After grocery unions in Washington and California demanded a halt to plans to pay a $4 billion dividend to Albertsons shareholders, Washington Attorney General Bob Ferguson filed suit Nov. 1 to halt it, and was joined Nov. 9 by Oregon Attorney General Ellen Rosenblum.
The obscene “giga-dividend” was announced as part of a plan for Kroger to buy its competitor Albertsons for $24.6 billion. The two companies combined would control nearly 50 grocery chains, with 710,000 employees and 4,996 stores in 48 states. A number of grocery union locals are calling on the federal government to block that merger as a gross violation of anti-monopoly laws. In the Pacific Northwest the merger would mean Fred Meyer, Safeway, Albertsons and QFC would all be the same company, creating a monopoly in many areas.

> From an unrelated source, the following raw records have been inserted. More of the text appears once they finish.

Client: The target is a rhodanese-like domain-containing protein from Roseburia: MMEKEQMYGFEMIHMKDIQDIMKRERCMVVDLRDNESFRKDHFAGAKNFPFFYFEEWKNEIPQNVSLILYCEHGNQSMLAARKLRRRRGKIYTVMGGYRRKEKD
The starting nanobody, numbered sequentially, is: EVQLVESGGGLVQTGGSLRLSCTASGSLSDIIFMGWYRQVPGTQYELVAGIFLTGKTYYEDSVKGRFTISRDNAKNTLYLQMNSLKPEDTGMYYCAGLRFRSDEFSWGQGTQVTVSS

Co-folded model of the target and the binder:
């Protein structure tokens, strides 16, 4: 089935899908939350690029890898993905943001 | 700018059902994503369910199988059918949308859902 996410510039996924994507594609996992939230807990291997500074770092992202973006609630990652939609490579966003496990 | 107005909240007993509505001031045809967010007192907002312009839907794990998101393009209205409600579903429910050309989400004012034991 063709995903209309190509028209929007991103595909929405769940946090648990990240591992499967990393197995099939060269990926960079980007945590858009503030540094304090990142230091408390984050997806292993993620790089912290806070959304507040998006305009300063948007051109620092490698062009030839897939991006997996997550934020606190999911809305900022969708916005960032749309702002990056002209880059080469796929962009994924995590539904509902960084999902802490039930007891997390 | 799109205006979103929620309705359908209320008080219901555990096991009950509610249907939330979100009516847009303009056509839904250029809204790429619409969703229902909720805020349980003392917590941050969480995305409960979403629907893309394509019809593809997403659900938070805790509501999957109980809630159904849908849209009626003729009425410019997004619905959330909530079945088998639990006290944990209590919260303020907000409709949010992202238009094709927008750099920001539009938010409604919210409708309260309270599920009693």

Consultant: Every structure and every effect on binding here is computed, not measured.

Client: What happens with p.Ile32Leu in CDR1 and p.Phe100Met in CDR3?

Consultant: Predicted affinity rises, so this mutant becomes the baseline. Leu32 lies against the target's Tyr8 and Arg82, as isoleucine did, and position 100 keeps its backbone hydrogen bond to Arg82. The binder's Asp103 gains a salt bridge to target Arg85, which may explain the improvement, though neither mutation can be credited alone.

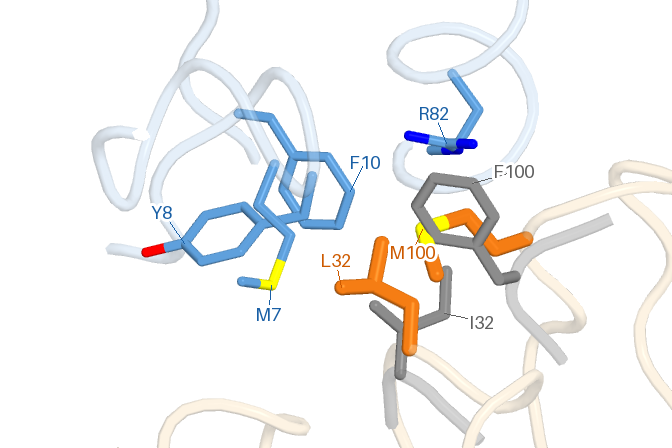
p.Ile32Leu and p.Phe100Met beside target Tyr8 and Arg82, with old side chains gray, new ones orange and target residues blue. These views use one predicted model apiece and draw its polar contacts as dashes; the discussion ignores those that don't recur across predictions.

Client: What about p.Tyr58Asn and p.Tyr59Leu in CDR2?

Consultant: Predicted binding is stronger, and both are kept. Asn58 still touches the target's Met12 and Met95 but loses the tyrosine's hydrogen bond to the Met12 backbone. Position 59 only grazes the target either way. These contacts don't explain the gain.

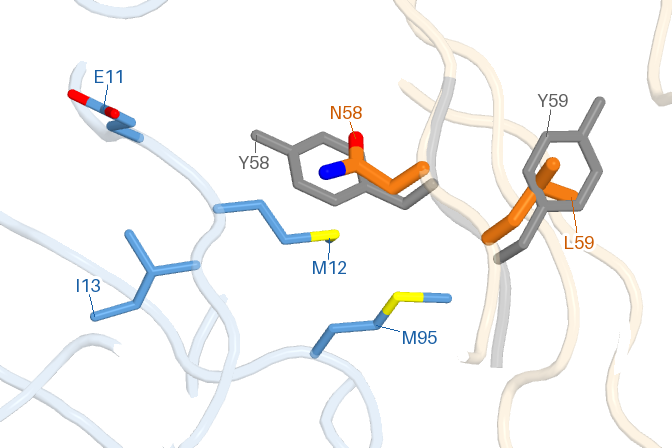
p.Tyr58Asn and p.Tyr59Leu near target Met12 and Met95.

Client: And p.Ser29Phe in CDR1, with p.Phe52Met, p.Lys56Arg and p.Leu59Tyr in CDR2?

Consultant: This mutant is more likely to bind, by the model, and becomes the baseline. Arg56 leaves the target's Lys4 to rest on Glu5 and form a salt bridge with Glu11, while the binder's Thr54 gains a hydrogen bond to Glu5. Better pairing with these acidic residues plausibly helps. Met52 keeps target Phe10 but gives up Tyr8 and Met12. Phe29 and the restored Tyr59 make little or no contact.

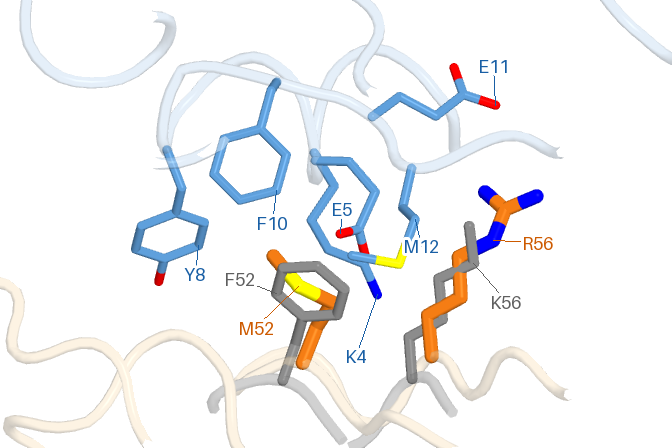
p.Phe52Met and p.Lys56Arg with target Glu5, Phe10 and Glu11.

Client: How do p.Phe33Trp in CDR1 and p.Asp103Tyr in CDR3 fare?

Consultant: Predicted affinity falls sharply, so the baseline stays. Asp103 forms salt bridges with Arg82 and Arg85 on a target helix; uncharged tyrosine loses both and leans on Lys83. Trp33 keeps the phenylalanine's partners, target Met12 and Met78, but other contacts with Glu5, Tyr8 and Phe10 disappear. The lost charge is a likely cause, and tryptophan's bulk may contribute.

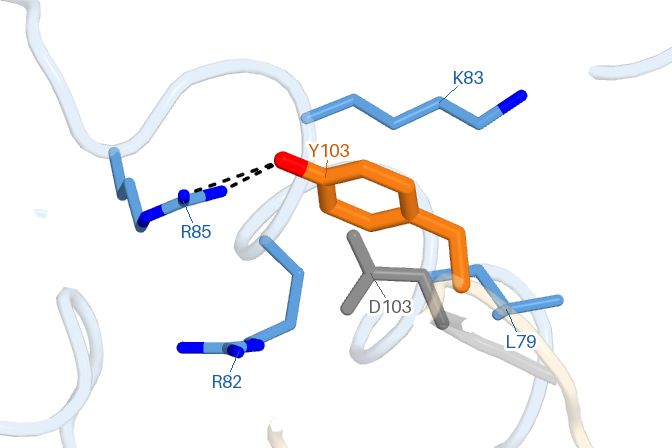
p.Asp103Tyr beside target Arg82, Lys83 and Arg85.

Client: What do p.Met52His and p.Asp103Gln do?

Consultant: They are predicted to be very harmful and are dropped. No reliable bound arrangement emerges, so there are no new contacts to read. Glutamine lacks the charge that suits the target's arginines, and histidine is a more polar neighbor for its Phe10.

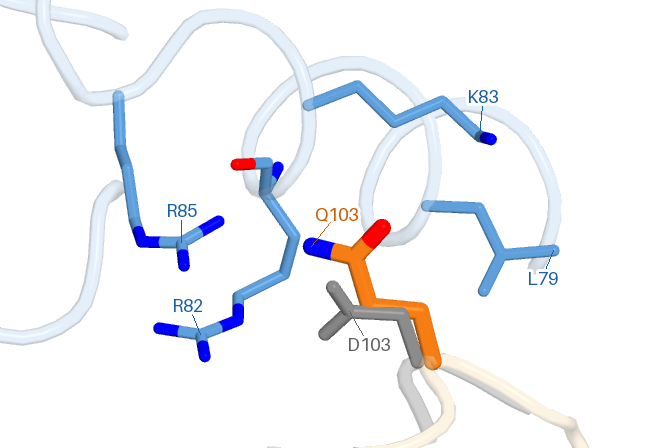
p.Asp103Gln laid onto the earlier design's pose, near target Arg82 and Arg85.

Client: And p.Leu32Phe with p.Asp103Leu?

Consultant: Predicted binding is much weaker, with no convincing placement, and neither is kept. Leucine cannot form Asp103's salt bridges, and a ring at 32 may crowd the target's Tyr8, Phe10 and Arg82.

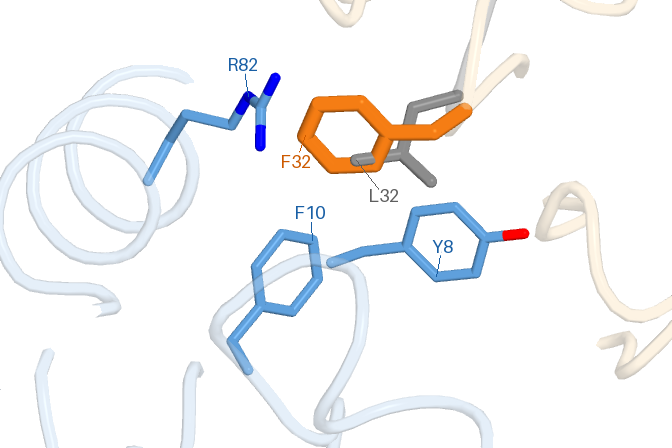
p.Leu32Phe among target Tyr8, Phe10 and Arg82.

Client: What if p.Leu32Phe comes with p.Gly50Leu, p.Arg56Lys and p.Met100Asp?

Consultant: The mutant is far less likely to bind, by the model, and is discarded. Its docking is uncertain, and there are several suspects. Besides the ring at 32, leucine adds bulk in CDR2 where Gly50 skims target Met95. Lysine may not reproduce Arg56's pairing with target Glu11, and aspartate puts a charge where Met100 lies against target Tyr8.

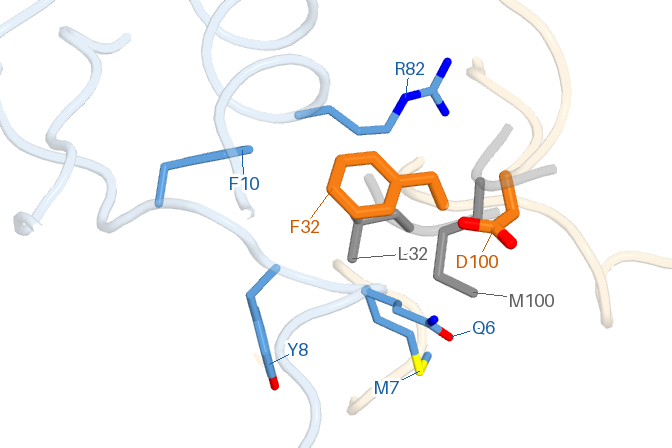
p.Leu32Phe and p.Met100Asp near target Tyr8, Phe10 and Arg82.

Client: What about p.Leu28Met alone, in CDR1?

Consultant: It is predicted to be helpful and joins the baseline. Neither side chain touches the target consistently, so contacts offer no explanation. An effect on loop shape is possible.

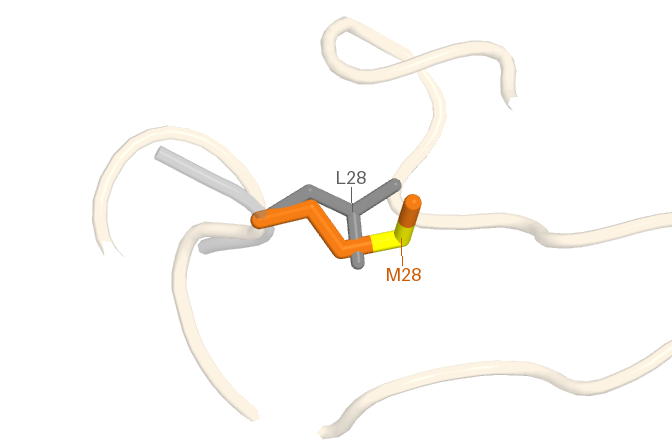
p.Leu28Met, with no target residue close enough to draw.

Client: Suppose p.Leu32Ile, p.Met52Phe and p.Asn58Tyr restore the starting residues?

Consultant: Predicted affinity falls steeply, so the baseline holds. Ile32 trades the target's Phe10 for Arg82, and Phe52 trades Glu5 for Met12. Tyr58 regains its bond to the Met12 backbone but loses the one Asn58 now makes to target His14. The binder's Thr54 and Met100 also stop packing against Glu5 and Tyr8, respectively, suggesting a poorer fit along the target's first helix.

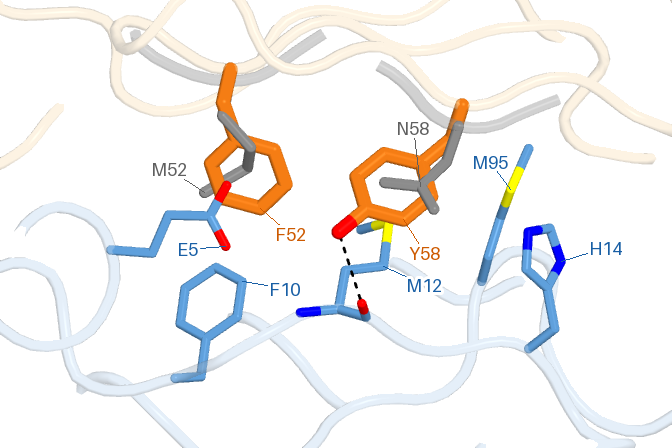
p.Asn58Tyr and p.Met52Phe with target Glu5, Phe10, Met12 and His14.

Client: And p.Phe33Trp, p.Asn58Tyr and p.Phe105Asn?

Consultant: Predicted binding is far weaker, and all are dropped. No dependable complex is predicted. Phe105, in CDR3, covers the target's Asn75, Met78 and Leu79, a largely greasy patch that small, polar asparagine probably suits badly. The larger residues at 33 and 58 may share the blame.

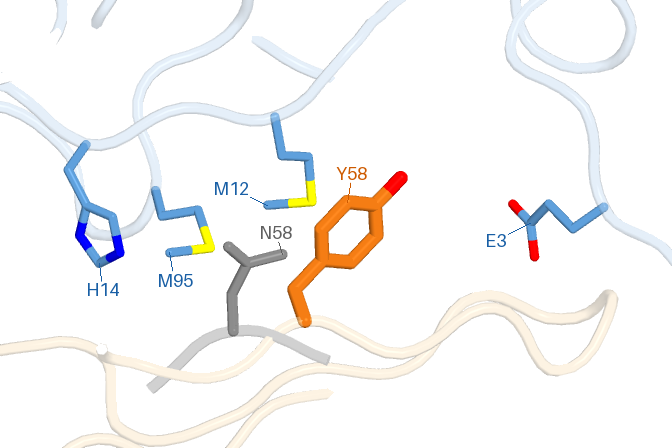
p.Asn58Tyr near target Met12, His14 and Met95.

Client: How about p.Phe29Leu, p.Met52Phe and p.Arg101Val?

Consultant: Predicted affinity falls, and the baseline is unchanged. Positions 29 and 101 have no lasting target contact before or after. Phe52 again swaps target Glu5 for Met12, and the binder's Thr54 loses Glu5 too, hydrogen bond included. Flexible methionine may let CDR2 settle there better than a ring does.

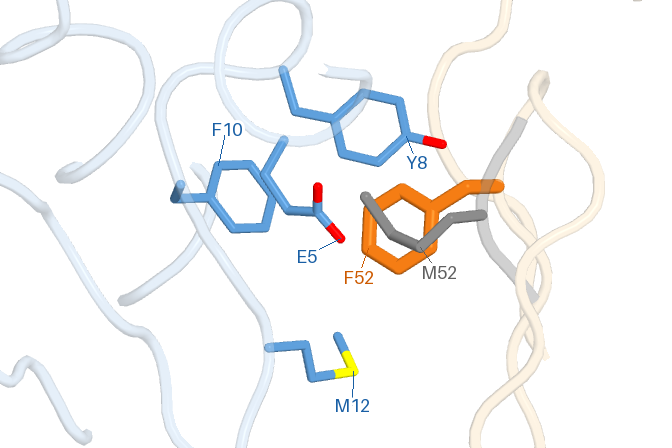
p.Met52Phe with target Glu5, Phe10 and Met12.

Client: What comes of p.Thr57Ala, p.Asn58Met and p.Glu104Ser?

The colossal dividend is further evidence of unlawful collusion between the companies, said seven UFCW locals and 20 other labor and nonprofit advocacy groups in a Nov. 3 letter to the Federal Trade Commission (FTC). The FTC is the government agency that will decide whether the merger is legal.

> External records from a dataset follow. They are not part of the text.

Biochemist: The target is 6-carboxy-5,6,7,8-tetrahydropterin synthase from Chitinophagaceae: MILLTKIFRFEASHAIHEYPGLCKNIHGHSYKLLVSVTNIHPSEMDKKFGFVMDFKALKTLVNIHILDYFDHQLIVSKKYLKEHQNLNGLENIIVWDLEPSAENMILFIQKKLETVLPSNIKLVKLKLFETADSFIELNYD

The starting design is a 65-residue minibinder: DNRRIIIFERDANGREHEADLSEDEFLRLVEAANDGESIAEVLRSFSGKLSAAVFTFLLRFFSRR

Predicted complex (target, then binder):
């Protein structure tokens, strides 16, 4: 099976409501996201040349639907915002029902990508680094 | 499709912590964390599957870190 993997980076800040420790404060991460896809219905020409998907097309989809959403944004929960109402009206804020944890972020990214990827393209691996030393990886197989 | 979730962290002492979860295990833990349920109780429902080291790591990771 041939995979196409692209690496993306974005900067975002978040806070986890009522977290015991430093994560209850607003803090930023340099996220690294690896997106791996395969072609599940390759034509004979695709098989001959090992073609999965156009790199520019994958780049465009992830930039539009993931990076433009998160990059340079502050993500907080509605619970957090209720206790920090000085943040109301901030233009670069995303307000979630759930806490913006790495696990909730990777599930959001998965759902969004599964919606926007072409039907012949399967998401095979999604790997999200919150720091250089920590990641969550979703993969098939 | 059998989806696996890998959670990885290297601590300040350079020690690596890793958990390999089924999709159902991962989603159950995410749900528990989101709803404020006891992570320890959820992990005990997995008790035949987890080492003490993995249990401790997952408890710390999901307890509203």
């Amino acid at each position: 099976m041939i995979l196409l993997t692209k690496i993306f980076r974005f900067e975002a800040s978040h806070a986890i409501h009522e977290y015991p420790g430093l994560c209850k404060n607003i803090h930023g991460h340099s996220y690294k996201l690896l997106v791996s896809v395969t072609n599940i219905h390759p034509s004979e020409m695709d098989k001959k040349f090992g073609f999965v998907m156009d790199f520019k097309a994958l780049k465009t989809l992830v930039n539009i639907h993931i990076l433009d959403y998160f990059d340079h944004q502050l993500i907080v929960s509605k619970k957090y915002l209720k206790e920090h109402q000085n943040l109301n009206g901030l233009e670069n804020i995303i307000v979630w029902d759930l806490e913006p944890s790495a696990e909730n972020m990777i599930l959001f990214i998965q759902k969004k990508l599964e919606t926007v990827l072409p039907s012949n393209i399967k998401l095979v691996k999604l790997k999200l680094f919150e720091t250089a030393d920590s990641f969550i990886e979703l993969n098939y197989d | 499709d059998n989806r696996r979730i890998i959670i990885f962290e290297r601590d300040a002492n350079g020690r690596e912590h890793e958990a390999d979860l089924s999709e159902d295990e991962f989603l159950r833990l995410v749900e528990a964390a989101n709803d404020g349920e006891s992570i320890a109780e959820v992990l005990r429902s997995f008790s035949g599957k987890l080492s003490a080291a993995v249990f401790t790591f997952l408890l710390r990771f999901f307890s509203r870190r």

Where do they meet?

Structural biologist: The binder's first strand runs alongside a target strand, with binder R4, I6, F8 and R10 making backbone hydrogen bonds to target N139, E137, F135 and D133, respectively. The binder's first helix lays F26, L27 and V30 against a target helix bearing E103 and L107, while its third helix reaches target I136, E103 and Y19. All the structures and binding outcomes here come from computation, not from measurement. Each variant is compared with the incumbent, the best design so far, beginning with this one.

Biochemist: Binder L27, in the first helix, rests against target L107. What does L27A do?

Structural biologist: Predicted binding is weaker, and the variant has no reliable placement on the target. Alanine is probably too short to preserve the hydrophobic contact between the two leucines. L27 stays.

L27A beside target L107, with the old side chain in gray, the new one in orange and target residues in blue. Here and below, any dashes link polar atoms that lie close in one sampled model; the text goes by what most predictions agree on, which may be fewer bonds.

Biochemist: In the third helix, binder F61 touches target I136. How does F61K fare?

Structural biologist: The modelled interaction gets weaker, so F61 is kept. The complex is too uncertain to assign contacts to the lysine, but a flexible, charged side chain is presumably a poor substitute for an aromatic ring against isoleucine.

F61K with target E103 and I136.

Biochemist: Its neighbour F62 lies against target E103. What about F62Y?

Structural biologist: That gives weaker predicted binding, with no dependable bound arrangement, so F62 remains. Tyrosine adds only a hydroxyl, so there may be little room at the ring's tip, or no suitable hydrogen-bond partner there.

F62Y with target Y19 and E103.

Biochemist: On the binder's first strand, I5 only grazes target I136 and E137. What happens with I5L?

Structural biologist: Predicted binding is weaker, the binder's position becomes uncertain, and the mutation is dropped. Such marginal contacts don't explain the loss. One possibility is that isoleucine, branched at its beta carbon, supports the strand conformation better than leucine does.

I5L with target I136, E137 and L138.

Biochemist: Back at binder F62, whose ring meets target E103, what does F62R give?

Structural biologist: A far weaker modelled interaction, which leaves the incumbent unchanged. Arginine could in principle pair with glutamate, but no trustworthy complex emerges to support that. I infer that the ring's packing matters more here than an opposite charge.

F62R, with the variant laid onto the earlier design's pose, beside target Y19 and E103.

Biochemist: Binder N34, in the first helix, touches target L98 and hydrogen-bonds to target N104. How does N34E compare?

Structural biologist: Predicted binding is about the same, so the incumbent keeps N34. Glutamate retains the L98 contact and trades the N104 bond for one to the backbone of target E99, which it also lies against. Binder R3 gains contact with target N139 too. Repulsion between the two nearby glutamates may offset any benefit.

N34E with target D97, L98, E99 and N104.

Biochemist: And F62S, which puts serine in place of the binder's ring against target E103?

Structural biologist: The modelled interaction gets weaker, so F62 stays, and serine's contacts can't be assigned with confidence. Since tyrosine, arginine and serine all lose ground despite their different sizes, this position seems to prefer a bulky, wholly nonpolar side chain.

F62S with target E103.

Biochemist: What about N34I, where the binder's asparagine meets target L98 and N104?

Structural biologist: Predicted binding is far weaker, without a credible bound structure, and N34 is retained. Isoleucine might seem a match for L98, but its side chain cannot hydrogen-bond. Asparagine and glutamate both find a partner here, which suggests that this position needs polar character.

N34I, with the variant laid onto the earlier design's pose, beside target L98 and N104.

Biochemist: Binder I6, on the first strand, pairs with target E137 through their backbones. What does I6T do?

“It is seemingly a brazen attempt to manufacture new facts on the ground by destabilizing Albertsons’ competitive position and jeopardize the FTC’s ability to fully exercise its statutorily-mandated antitrust oversight, because the self-sabotaged shell of Albertsons that remains will likely argue that it will fail if the merger is rejected,” they said in the letter.

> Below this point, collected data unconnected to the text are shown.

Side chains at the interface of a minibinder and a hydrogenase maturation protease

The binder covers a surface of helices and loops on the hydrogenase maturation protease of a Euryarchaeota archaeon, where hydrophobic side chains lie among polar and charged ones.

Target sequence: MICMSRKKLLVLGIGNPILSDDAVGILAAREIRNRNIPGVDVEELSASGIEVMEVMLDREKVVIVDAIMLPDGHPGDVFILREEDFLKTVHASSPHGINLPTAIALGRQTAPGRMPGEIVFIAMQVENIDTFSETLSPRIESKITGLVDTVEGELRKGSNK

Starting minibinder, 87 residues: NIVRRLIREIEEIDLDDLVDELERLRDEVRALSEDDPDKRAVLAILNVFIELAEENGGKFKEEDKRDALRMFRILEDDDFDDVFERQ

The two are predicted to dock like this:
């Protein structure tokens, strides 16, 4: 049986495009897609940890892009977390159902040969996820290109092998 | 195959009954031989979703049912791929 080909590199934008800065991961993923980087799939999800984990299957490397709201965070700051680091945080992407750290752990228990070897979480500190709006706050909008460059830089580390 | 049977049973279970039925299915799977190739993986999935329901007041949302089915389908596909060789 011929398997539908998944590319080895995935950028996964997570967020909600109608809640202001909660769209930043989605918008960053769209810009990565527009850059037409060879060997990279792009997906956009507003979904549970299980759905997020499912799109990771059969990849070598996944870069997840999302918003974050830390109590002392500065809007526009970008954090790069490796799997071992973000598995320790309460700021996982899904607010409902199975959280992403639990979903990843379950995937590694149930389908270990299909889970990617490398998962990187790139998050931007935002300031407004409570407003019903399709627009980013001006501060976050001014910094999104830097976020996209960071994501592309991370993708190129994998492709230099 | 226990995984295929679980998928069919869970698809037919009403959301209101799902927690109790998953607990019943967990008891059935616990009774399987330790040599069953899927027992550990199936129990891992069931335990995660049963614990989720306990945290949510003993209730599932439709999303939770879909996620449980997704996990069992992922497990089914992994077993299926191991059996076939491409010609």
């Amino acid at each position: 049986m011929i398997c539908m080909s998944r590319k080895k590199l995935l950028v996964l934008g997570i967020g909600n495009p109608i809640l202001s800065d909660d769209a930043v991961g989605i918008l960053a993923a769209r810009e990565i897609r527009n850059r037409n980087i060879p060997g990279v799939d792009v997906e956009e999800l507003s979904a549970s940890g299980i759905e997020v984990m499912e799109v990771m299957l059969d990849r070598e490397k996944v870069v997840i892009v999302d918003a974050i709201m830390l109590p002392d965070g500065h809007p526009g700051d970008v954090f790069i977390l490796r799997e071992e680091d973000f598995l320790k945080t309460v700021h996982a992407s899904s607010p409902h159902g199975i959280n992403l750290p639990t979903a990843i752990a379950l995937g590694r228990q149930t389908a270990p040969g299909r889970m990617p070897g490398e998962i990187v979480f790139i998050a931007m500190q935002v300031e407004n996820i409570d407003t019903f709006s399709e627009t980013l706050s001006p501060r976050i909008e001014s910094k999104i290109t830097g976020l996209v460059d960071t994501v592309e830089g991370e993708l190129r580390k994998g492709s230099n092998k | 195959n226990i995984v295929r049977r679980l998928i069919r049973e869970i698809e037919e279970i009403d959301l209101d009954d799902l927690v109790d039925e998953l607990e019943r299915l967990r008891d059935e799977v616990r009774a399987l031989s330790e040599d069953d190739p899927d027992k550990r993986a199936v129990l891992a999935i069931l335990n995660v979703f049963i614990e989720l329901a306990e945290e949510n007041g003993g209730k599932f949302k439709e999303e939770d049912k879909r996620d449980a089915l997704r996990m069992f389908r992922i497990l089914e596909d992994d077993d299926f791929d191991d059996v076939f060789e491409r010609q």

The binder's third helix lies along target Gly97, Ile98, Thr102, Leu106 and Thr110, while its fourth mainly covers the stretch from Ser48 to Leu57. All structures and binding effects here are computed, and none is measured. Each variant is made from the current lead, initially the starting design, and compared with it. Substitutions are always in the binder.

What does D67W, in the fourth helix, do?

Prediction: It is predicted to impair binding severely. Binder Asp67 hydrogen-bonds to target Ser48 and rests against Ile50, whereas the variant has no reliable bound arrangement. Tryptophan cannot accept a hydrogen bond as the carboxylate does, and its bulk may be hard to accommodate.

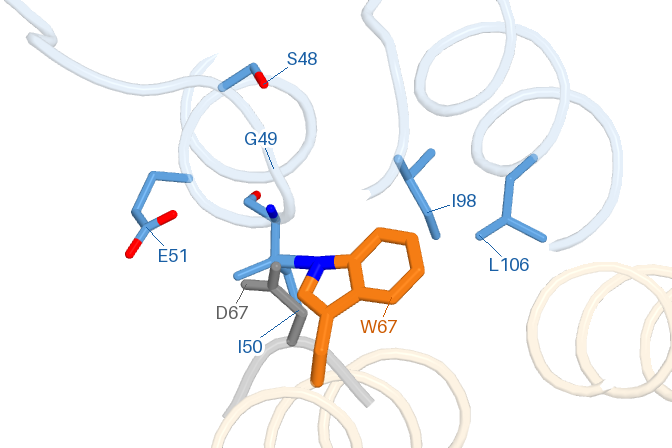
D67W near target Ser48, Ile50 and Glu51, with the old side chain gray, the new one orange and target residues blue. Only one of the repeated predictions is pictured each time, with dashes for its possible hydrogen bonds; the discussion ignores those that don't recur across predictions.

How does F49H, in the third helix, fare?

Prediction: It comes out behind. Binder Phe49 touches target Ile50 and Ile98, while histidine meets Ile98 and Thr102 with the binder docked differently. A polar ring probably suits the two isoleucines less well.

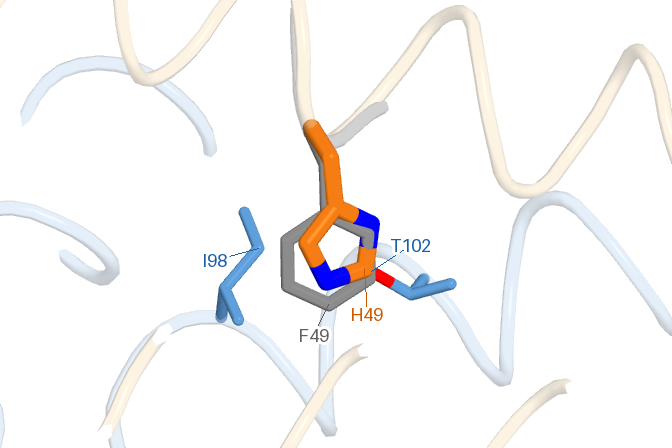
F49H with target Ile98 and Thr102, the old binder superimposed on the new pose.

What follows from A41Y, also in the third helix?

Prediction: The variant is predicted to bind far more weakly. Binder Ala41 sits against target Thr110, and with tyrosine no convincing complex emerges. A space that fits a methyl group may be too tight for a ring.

Normally, dividends are paid out to shareholders as a way to distribute a share of profits, but the proposed $4 billion dividend is equivalent to three-quarters of its cash reserves, plus another $1.5 billion in new loans. It would leave the company depleted of assets, and $6.55 billion in debt, not counting $4.7 billion in unfunded pension liabilities.
The unions say such an outsized dividend amounts to the looting of the company by a consortium of investors led by the private equity firm Cerberus Capital Management, which together own 70% of Albertsons. And they point out that if Albertsons intended to continue operating, it wouldn’t give away all its cash.
Washington Attorney General Ferguson agrees.
“Paying out $4 billion before regulators can do their job and review the proposed merger will weaken Albertsons’ ability to continue business operations and compete,” Ferguson said in a press statement explaining the lawsuit.
The dividend was supposed to be paid Nov. 7, but King County Superior Court judge Ken Schubert issued a temporary restraining order that is in effect at least through a Dec. 9 court hearing.
On Nov. 10, Oregon Attorney General Rosenblum asked permission to join the suit with an amicus brief. The brief points out that Kroger has 55 stores in Oregon and Albertsons has 121; the two currently compete against each other throughout Oregon. And in some Oregon cities—including The Dalles, Sandy, Tillamook and Florence—Albertsons and Kroger stores are the only major grocery retailers.